I arrived on campus later that day in time to debrief how the study went and prep for the next week’s study. I met her in the Pitman cafeteria and asked her how it went…

“Well,” she paused and broke into a big toothy grin before continuing, “about that…” Since this study happened to fall in the week before reading week, most of the usual attendees of her study did not come. But, an hour into the study, student X came in. Student X is an engineering student and is friends with one of our student leaders. He came to our last two social events in the fall semester and eagerly engaged us in conversation that started light but went deep. He’s not a believer, but has a keen interest in spiritual things and wants to know more about Christianity and the Christian worldview. The day he came to AP’s study, he wasn’t sure if he’d fit in or if his questions would be welcome at the study, but decided to pop by anyway. Instead of doing the study, AP and student X got into a long conversation about faith. He asked her a number of questions and shared where he was at. She later told me she felt like she may have flubbed some of her answers, but found he was gracious with her answers and continued to probe deeper into the conversation.

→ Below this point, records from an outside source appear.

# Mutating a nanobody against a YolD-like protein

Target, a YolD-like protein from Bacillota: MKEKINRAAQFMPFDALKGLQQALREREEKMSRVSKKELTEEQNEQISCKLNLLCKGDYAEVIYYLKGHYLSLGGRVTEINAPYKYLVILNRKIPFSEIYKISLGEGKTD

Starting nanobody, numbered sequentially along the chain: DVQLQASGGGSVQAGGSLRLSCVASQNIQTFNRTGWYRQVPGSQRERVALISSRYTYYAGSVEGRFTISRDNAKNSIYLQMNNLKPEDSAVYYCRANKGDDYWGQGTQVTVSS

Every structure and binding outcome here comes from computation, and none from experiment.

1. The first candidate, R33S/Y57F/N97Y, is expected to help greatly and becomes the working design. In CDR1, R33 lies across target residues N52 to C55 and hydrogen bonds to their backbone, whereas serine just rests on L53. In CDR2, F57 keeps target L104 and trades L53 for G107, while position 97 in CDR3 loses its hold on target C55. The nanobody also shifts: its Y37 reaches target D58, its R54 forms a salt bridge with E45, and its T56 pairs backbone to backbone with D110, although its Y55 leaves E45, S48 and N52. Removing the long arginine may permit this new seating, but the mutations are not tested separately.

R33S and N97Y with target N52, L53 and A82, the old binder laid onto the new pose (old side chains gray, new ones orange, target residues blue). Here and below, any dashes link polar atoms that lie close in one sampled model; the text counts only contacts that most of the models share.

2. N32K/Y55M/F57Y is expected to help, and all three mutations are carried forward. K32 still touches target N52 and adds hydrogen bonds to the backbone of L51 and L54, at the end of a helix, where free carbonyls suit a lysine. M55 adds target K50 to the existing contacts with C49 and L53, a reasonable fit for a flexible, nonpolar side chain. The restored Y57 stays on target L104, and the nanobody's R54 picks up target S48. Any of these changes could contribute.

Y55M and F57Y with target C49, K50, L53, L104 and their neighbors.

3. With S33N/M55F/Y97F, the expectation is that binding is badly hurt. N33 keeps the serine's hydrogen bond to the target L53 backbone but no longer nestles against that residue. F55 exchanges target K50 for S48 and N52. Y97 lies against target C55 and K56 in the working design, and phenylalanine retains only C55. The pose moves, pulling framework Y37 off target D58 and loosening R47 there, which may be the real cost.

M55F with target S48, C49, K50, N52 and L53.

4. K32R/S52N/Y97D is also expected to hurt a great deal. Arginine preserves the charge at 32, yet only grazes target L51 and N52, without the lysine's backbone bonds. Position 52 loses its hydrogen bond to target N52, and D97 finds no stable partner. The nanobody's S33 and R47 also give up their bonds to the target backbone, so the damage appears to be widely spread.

As AP tells me this story, she mentions how before he walked in, she had just been looking over the Uncovering the Life of Jesus book and had it on the table as he came in. She later gave him her copy of the book and told him to use it as a starting point in his discovery of who Jesus is and to follow up with her or his student leader friend with more of his questions. AP also tells me that it really felt as God had set aside the time and space for this conversation as it ran longer than her allotted bible study time, but didn’t have people waiting to use the library study room and thus interrupt the flow of the conversation.

As she recounts this all to me, full of wonder and some residual shock of what just happened, I found myself full of joy and making note of how gracious our God is, and how good it was that this happened when I wasn’t on campus so that He could use AP as his instrument, for I’m sure if I had been there she likely wouldn’t have said much and the dynamics of this conversation could have been very different. I noted the humour in the situation and told AP that she’d been prepared to offer one type of yeast starter, but instead offered another, and only time will tell how it will grow.